Элин уперлась ладонями ему в грудь, отстранилась. Прошептала:
– Не здесь, мой друг, неприлично.
Йоаннес ладони не убрал. Элин взяла его за запястье. Йоаннес потребовал возмещения, и Элин подарила ему поцелуй.
– Сейчас начнется лекция, – сказал он, поцеловал Элин снова, – я пойду. Как-нибудь встретимся, да?
– Я буду считать минуты.
Йоаннес сунул руки в карманы и пошагал из двора прочь. Элин постояла еще, тронула губы и подумала: до моста по пути, было бы славно, если бы он меня проводил. Но он спешит, конечно, университетские профессора не любят опоздавших. Дисциплина там не то что в заведениях более низкого пошиба.

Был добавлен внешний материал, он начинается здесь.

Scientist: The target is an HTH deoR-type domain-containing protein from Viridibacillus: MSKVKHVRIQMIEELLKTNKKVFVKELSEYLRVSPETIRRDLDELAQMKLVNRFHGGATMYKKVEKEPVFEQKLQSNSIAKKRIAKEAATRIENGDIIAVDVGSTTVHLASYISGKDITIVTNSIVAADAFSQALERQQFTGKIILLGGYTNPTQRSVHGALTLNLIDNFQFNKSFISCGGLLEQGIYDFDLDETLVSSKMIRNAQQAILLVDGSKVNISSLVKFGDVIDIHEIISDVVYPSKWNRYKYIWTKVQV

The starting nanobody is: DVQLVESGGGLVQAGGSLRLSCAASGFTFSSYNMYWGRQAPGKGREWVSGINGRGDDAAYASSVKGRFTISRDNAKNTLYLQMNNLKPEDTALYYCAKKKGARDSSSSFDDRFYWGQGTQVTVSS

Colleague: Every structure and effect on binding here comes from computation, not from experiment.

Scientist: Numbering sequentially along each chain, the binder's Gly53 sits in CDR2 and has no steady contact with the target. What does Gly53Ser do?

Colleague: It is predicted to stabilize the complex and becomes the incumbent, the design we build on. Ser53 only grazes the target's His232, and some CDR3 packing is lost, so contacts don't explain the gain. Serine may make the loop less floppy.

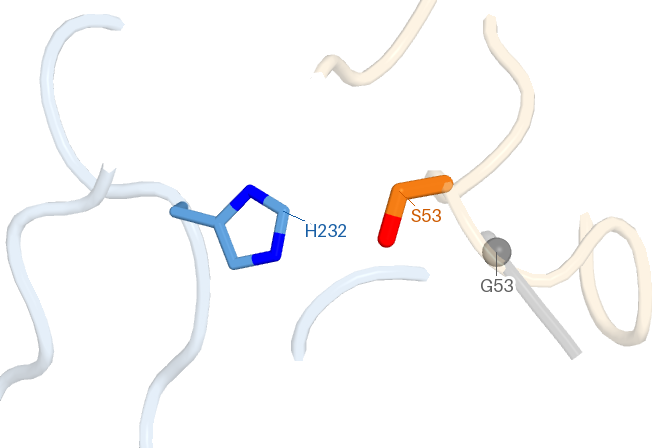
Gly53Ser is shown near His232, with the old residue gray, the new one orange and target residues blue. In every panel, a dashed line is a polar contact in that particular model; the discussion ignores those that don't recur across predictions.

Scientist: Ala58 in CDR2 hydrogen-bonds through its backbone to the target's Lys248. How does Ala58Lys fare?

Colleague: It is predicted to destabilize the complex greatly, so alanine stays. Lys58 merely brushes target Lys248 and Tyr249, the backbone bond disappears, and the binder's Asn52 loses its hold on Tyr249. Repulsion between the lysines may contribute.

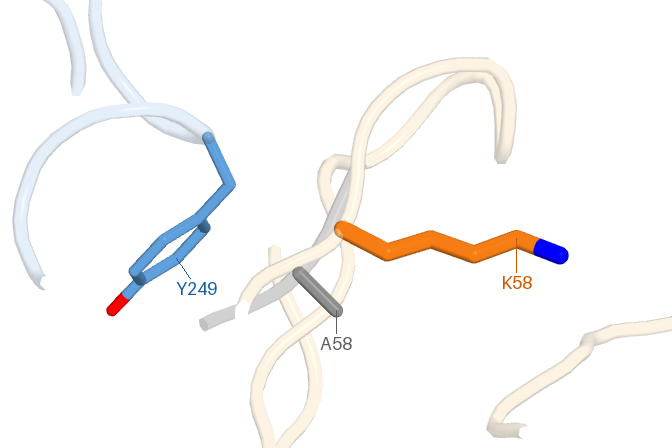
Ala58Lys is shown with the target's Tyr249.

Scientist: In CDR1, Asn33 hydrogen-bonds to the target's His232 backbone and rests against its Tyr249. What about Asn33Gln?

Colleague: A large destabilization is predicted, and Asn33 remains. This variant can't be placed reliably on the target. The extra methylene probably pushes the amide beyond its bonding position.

Было хорошо. Они были вместе на занятиях – в первый год только общие дисциплины. Они были вместе после. Тете нравился Йоаннес Барт, студент с умильными ямочками на щеках и глазами цвета неба. Элин улыбнулась. Тетя была строга к ухажерам своим и Элин, но Йоаннес ей приглянулся: юноша неплохого рождения, неплохого состояния и перспектив. Семья его владела землей и, что важнее, гербом. Получила его недавно, но честно, и это главное. Элин представляла себя хозяйкой дома умеренной роскоши и старательно помогала Йоаннесу с заданиями, а когда тетя отбывала с визитами, доказывала в своей комнате, что учеба – это еще не все, в чем она хороша.